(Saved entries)
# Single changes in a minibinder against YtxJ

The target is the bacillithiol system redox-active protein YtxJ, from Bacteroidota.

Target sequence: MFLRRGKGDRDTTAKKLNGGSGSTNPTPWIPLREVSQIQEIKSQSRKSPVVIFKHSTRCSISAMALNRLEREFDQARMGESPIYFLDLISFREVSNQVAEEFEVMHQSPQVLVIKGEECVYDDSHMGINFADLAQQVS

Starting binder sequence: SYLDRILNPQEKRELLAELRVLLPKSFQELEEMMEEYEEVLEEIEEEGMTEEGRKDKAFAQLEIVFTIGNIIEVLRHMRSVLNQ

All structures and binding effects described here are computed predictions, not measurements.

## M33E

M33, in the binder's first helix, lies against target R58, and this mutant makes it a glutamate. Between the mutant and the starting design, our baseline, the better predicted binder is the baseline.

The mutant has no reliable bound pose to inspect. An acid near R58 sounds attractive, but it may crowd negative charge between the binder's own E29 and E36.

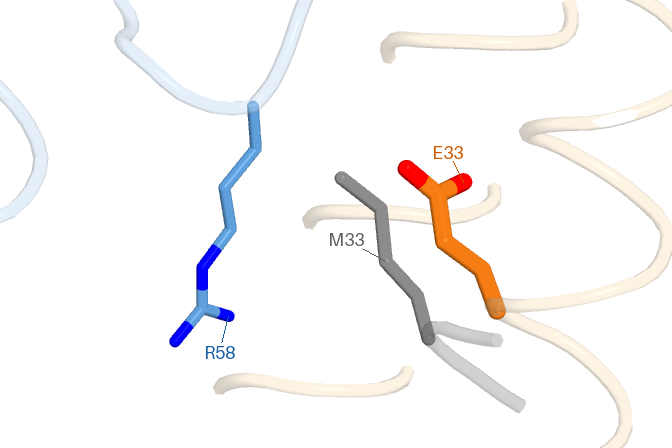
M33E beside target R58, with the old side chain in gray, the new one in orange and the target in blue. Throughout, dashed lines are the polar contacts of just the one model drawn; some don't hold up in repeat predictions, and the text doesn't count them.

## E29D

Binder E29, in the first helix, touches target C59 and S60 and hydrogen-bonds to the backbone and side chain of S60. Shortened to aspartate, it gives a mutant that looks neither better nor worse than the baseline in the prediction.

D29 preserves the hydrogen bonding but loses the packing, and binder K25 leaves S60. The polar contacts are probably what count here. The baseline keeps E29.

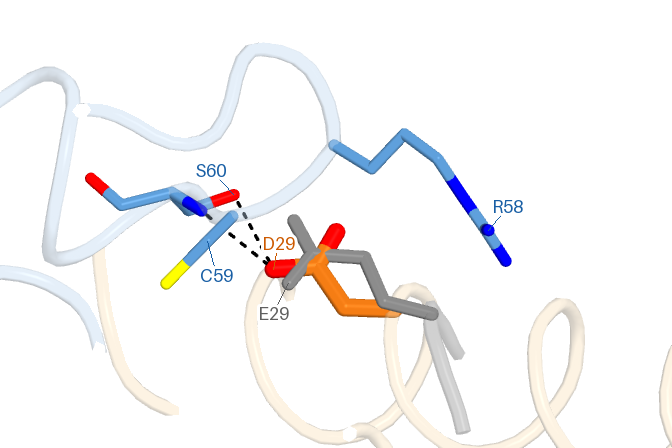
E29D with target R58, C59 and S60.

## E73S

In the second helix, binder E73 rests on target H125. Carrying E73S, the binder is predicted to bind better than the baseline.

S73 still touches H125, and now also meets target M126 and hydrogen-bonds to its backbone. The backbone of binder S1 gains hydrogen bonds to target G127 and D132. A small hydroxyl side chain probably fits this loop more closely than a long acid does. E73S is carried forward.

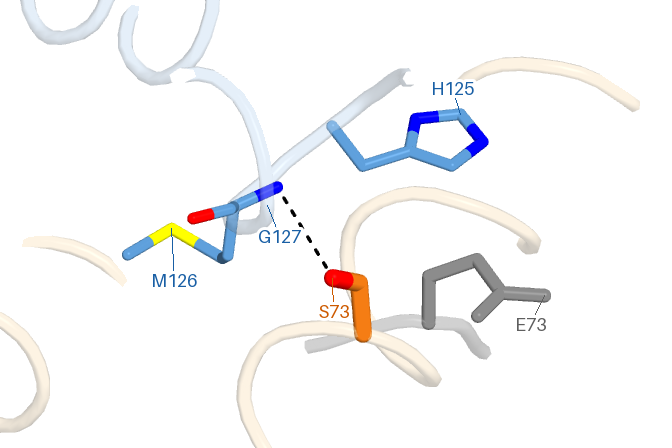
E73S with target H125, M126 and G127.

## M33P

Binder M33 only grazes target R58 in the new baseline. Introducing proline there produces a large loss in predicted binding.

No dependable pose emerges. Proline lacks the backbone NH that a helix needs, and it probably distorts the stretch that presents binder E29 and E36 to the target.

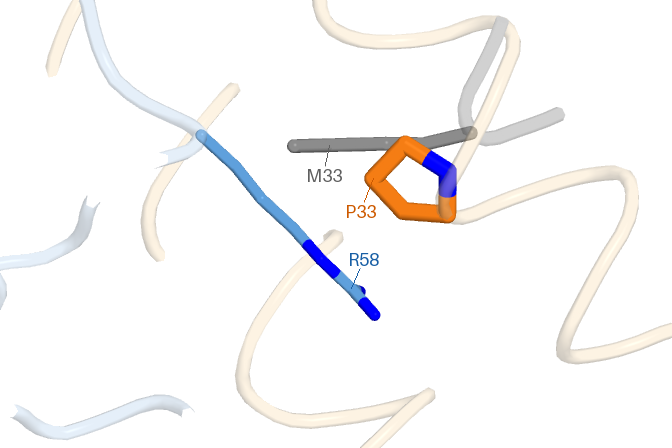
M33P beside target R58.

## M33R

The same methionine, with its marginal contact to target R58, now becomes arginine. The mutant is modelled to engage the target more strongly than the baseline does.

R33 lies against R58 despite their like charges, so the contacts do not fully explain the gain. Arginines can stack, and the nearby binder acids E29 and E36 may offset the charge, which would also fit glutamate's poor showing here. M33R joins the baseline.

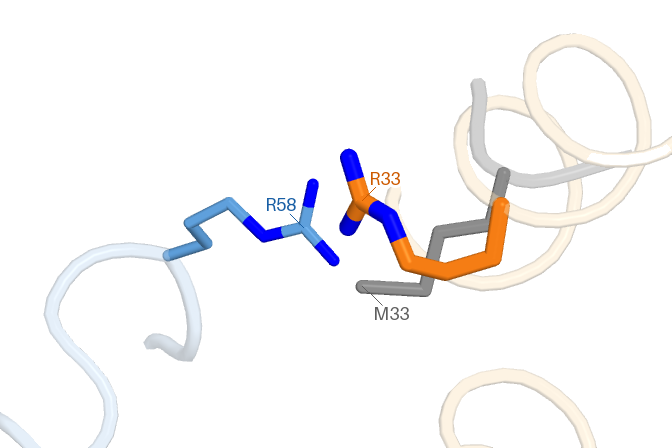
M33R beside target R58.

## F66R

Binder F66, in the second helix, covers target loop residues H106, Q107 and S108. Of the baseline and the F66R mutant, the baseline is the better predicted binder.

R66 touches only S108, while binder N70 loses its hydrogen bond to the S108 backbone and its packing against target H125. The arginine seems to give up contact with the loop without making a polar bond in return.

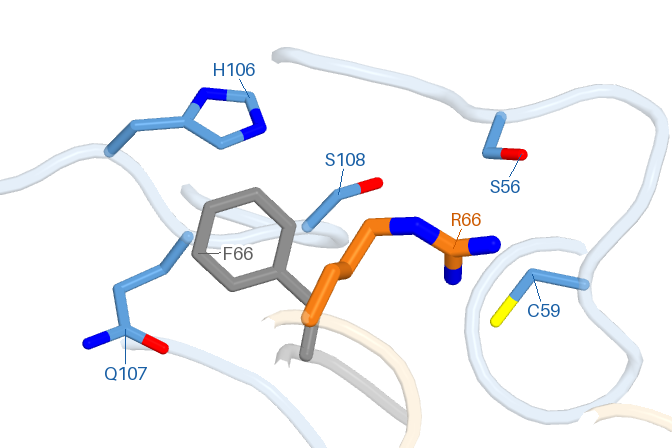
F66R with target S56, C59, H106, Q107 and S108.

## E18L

Work to complete: Every record above should be transcribed exactly; the pictures stay out of the copy.

Answer to the exercise:
# Single changes in a minibinder against YtxJ

The target is the bacillithiol system redox-active protein YtxJ, from Bacteroidota.

Target sequence: MFLRRGKGDRDTTAKKLNGGSGSTNPTPWIPLREVSQIQEIKSQSRKSPVVIFKHSTRCSISAMALNRLEREFDQARMGESPIYFLDLISFREVSNQVAEEFEVMHQSPQVLVIKGEECVYDDSHMGINFADLAQQVS

Starting binder sequence: SYLDRILNPQEKRELLAELRVLLPKSFQELEEMMEEYEEVLEEIEEEGMTEEGRKDKAFAQLEIVFTIGNIIEVLRHMRSVLNQ

All structures and binding effects described here are computed predictions, not measurements.

## M33E

M33, in the binder's first helix, lies against target R58, and this mutant makes it a glutamate. Between the mutant and the starting design, our baseline, the better predicted binder is the baseline.

The mutant has no reliable bound pose to inspect. An acid near R58 sounds attractive, but it may crowd negative charge between the binder's own E29 and E36.

M33E beside target R58, with the old side chain in gray, the new one in orange and the target in blue. Throughout, dashed lines are the polar contacts of just the one model drawn; some don't hold up in repeat predictions, and the text doesn't count them.

## E29D

Binder E29, in the first helix, touches target C59 and S60 and hydrogen-bonds to the backbone and side chain of S60. Shortened to aspartate, it gives a mutant that looks neither better nor worse than the baseline in the prediction.

D29 preserves the hydrogen bonding but loses the packing, and binder K25 leaves S60. The polar contacts are probably what count here. The baseline keeps E29.

E29D with target R58, C59 and S60.

## E73S

In the second helix, binder E73 rests on target H125. Carrying E73S, the binder is predicted to bind better than the baseline.

S73 still touches H125, and now also meets target M126 and hydrogen-bonds to its backbone. The backbone of binder S1 gains hydrogen bonds to target G127 and D132. A small hydroxyl side chain probably fits this loop more closely than a long acid does. E73S is carried forward.

E73S with target H125, M126 and G127.

## M33P

Binder M33 only grazes target R58 in the new baseline. Introducing proline there produces a large loss in predicted binding.

No dependable pose emerges. Proline lacks the backbone NH that a helix needs, and it probably distorts the stretch that presents binder E29 and E36 to the target.

M33P beside target R58.

## M33R

The same methionine, with its marginal contact to target R58, now becomes arginine. The mutant is modelled to engage the target more strongly than the baseline does.

R33 lies against R58 despite their like charges, so the contacts do not fully explain the gain. Arginines can stack, and the nearby binder acids E29 and E36 may offset the charge, which would also fit glutamate's poor showing here. M33R joins the baseline.

M33R beside target R58.

## F66R

Binder F66, in the second helix, covers target loop residues H106, Q107 and S108. Of the baseline and the F66R mutant, the baseline is the better predicted binder.

R66 touches only S108, while binder N70 loses its hydrogen bond to the S108 backbone and its packing against target H125. The arginine seems to give up contact with the loop without making a polar bond in return.

F66R with target S56, C59, H106, Q107 and S108.

## E18L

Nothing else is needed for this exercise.